No nos olvidemos que César Vallejo se fue a Europa profundamente resentido del Perú, sin intención de regresar a este país que lo vio nacer y que le infligió uno de los mayores pesares de su existencia: una cárcel injusta en la ciudad de Trujillo, donde hizo sus estudios universitarios y se forjó como intelectual. Aún más, el gran deseo de Vallejo fue que sus restos, tras su muerte, permanezcan en París, y por eso aunque muchos hayan querido traerlo de regreso, su tumba permanece en la ciudad luz que tanto amó en vida.

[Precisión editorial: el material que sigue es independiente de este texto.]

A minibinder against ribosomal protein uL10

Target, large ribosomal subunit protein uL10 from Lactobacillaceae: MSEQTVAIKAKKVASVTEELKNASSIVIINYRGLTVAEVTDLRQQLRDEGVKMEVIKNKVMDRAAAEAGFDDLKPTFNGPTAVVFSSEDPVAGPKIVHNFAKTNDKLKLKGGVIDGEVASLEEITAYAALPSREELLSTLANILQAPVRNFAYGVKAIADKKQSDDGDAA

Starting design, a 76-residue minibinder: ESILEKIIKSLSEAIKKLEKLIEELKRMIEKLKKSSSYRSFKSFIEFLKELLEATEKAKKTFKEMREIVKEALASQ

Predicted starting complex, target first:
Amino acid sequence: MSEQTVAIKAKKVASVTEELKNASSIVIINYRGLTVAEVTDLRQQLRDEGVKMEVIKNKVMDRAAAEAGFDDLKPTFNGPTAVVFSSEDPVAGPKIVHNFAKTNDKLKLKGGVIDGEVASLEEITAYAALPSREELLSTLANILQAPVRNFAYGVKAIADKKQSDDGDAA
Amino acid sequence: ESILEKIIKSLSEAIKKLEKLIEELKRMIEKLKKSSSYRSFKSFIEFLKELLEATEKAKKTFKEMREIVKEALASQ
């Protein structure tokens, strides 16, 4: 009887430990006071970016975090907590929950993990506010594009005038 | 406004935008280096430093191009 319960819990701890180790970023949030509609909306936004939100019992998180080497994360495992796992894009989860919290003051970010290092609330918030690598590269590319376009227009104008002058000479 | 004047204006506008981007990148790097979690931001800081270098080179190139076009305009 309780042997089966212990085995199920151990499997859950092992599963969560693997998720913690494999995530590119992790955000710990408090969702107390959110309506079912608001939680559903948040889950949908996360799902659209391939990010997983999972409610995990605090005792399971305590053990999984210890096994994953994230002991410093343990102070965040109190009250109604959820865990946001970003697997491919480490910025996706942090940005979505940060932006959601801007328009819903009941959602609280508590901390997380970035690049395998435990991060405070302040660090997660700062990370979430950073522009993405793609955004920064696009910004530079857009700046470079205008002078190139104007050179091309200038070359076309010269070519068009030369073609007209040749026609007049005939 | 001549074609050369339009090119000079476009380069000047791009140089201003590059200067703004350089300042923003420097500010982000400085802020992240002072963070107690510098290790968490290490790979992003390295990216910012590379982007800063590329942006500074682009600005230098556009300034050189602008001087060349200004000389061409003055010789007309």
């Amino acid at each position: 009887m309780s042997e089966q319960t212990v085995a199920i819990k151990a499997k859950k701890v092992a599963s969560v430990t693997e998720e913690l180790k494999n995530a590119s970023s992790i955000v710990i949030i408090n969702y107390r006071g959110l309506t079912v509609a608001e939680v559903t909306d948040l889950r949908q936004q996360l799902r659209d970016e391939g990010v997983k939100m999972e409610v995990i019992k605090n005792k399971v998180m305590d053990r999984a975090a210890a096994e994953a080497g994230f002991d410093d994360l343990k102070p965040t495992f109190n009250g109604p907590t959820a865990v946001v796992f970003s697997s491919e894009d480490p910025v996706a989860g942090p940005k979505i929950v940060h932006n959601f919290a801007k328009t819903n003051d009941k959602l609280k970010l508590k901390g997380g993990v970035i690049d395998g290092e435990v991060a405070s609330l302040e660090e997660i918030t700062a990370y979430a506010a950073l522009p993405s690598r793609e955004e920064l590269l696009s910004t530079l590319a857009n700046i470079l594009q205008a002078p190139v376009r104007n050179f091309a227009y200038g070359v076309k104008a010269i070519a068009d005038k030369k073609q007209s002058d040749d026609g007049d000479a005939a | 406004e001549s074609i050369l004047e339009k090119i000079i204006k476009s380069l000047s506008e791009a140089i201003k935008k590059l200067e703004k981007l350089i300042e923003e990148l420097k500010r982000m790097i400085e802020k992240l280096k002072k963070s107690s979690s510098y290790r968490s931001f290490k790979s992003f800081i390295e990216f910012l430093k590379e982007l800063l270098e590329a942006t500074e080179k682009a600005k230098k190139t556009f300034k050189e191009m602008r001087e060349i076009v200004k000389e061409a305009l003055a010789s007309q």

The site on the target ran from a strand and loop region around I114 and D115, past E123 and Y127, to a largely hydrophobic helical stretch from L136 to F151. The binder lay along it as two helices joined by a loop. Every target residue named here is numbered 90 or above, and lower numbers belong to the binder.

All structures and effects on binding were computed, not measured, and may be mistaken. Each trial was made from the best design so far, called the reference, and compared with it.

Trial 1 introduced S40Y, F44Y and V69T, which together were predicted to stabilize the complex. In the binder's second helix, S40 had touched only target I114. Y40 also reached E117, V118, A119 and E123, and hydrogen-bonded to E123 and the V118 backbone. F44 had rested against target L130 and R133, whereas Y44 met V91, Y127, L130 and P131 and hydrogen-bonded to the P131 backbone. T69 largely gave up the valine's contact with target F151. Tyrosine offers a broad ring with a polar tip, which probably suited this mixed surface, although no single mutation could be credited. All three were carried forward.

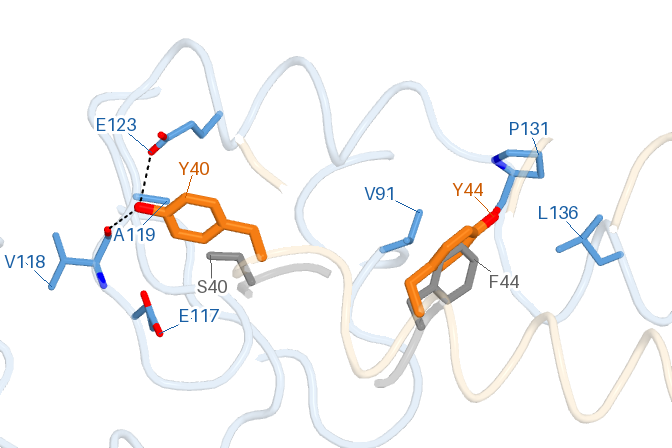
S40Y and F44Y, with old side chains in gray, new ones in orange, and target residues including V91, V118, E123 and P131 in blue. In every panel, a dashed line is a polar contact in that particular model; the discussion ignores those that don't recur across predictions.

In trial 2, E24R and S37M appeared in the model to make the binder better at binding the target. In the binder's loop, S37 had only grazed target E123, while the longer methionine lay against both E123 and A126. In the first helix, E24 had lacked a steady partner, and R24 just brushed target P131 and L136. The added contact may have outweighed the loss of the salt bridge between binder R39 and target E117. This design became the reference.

Comunista como era, marxista como era, ya me imagino los epítetos que recibiría Vallejo de parte de la gran prensa y de los opinólogos de hoy, cada vez más reaccionarios y conservadores. No me extrañaría, en ese contexto, que a Vallejo le endilgaran el mote de “chavista” o “rojo resentido”. A lo mejor, si hubiese moderado su discurso, sería catalogado de “caviar” o “socialconfuso” en las redes sociales.
Por eso no me extraña lo que pasa con Vargas Llosa, el único escritor peruano que ha ganado los premios más importantes a los que pueda aspirar un hombre de letras, aun sacando de la lista al Nobel (una cima ya estratosférica). Los fujimoristas lo detestan, pero no solo ellos. Hay muchos peruanos que arden en llamas y experimentan retortijones cada vez que el novelista habla o asoma la cabeza por aquí. ¿Qué daño tremebundo nos hizo Vargas Llosa?, me pregunto. ¿Apoyar a uno o dos candidatos contrarios al fujimorismo? Eso hicimos muchos y no por eso vamos a ser cómplices de las fechorías ajenas. Dicen algunos tarados que nos hizo votar por corruptos. ¿Acaso él nos llevó a arrastrones a votar por alguien? En la vida elegimos siempre, y nuestras elecciones no siempre son afortunadas, caso contrario no existirían los divorcios, por ejemplo.
El odio a Vargas Llosa no lo afecta a él, al fin y al cabo, solo habla mal de nosotros, de nuestras taras y defectos seculares.